Godin on Textbook Cost

This is an interesting post coming shortly after information indicating that California is seriously considering moving away from hard copy textbooks for K12. As a textbook author, I have posted frequently on this topic on my other blog. As a writer, some of the claims made by Godin seem strange. It may be true that there is some textbook author somewhere who has made enough to build a $20 million dollar house. There are also a couple of high school kids who have started Internet companies or made it to the NBA. If you earn 12-14% of the price before markup by the reseller on the first sale of your book, how many calculus books would you have to sell to pay for a $20 million dollar house? Has this individual cornered the entire market? I have found the book business to be extremely competitive – you find yourself in competition with other authors competing to write whatever number of books the company you work with decides to sell and then if your book is selected you compete with all of the other books published by the other companies. If you can make millions, you have somehow done a remarkable job. I am willing to say if you make more than you would make teaching summer school you have done far better than most.

As far as the content of textbooks goes, we write because we think we have unique ideas. It is something like a contractor building a spec house – you invest many months of your life in a project you believe in with no guarantee. I have written three books and I received an advance (can’t remember now if it was $3000 or $5000) for the first one only. Anyone who thinks this is an easy or glamorous business is certainly free to put in a proposal. I am thinking it is pretty easy to complain as an outsider. As far as quality goes – if you have a great idea and can remedy the faults of existing products, it should be an easy matter to convince a publisher to let you spend a year giving it a shot.

Any professor of intro marketing who is assigning a basic old-school textbook is guilty of theft or laziness.

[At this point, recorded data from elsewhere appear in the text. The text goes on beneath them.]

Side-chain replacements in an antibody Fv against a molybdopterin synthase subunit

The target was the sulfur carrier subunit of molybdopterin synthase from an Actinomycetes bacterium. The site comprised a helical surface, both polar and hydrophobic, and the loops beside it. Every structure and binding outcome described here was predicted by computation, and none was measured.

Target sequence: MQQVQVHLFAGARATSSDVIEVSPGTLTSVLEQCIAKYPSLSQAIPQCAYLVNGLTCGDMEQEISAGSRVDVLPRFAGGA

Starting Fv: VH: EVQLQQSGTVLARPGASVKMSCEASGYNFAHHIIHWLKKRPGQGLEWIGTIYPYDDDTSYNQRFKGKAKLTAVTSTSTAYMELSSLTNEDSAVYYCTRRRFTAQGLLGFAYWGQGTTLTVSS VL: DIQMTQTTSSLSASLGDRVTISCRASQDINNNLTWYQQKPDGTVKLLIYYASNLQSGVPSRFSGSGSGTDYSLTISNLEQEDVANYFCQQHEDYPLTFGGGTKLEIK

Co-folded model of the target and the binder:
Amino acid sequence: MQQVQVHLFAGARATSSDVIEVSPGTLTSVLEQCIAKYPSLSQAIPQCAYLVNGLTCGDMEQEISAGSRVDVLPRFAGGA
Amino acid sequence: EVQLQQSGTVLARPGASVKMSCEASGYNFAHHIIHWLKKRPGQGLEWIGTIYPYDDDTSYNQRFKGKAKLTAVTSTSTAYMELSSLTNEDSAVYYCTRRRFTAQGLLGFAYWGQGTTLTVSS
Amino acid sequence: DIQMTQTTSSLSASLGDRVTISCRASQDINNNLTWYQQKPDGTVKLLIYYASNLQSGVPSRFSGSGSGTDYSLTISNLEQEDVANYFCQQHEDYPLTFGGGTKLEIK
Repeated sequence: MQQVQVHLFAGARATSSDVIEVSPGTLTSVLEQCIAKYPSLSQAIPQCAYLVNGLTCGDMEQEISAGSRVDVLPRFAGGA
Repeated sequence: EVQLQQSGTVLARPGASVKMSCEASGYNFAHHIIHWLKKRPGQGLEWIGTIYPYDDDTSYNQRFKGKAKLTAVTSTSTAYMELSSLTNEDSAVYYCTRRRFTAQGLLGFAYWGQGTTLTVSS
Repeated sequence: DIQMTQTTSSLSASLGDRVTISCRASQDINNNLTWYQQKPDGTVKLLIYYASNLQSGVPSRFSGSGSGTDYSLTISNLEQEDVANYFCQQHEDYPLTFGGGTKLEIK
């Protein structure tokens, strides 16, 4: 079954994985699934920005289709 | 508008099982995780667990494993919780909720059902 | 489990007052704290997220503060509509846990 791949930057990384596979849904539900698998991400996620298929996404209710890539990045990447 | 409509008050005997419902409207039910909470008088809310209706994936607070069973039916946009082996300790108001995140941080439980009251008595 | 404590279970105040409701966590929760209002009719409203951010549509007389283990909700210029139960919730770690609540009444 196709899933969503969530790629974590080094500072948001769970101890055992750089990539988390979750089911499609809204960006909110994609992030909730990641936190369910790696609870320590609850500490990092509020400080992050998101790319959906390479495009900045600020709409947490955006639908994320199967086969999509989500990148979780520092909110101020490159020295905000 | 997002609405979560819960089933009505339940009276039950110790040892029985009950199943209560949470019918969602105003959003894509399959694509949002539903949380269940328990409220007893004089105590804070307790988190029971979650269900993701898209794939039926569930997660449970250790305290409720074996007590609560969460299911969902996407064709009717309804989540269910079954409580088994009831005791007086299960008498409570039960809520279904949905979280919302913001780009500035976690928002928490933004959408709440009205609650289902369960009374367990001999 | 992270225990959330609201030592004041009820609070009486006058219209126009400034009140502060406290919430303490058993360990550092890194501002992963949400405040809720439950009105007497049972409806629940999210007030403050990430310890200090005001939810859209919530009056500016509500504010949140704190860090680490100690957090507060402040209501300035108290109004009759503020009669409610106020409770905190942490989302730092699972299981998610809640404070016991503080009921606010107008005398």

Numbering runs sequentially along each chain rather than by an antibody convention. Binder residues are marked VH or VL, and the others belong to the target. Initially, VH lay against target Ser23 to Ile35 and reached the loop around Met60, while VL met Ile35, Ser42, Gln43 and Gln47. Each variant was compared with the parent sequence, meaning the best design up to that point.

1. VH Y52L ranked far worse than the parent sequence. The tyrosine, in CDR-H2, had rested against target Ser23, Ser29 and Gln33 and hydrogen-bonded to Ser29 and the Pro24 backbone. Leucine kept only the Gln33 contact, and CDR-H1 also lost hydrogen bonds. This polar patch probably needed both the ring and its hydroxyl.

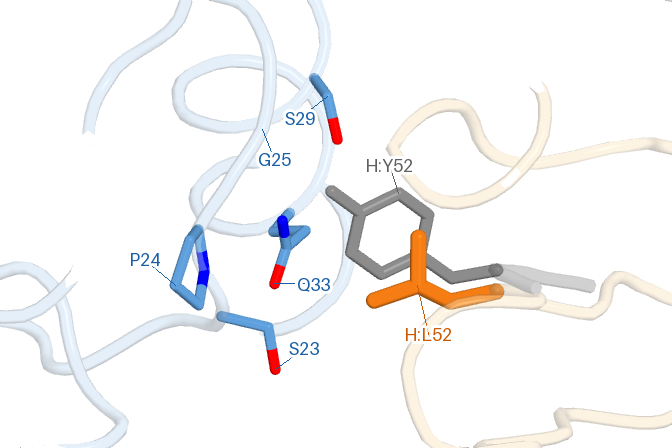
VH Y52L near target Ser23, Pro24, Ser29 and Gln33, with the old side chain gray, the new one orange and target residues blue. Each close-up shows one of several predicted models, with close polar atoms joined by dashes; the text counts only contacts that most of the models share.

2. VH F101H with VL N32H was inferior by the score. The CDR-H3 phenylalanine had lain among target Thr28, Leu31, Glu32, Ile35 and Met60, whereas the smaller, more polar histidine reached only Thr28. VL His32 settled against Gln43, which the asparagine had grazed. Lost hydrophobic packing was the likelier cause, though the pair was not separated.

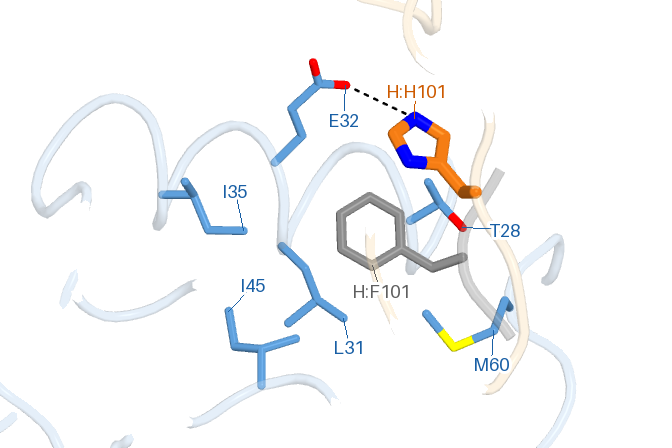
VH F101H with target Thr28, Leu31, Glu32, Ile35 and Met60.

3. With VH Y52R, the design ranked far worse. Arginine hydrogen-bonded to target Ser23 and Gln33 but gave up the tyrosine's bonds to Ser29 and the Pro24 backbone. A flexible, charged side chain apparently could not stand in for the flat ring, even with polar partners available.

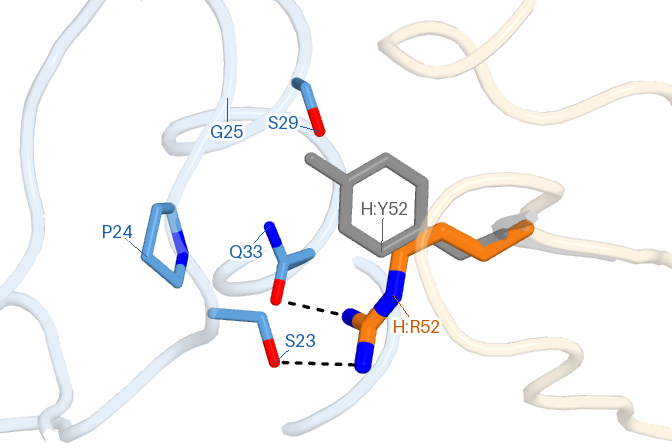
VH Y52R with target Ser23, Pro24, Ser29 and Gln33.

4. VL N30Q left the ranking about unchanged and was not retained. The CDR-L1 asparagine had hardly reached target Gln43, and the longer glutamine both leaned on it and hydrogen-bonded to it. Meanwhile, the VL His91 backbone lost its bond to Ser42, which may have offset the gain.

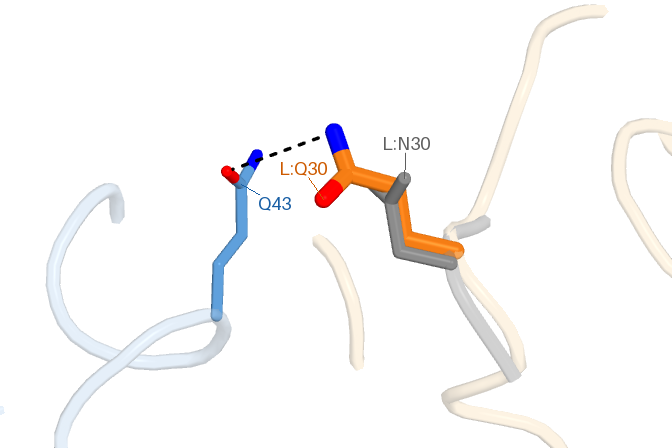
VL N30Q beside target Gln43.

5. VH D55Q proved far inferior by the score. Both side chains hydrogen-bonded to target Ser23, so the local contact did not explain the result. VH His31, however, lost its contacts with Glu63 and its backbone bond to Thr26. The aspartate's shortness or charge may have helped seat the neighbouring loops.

Now there is an interesting statement – inflammatory, naive – hard to know. The web is a great place to publish, but a web post now and then is not the same as having the vision and commitment to develop and implement a plan to create the resources necessary for a final course. I have a great deal of admiration for those who generate such works without compensation or support from their institutions (see mine at Meaningful Learning and the Participatory Web). I don’t have much respect for complainers who offer their insights but no educational products.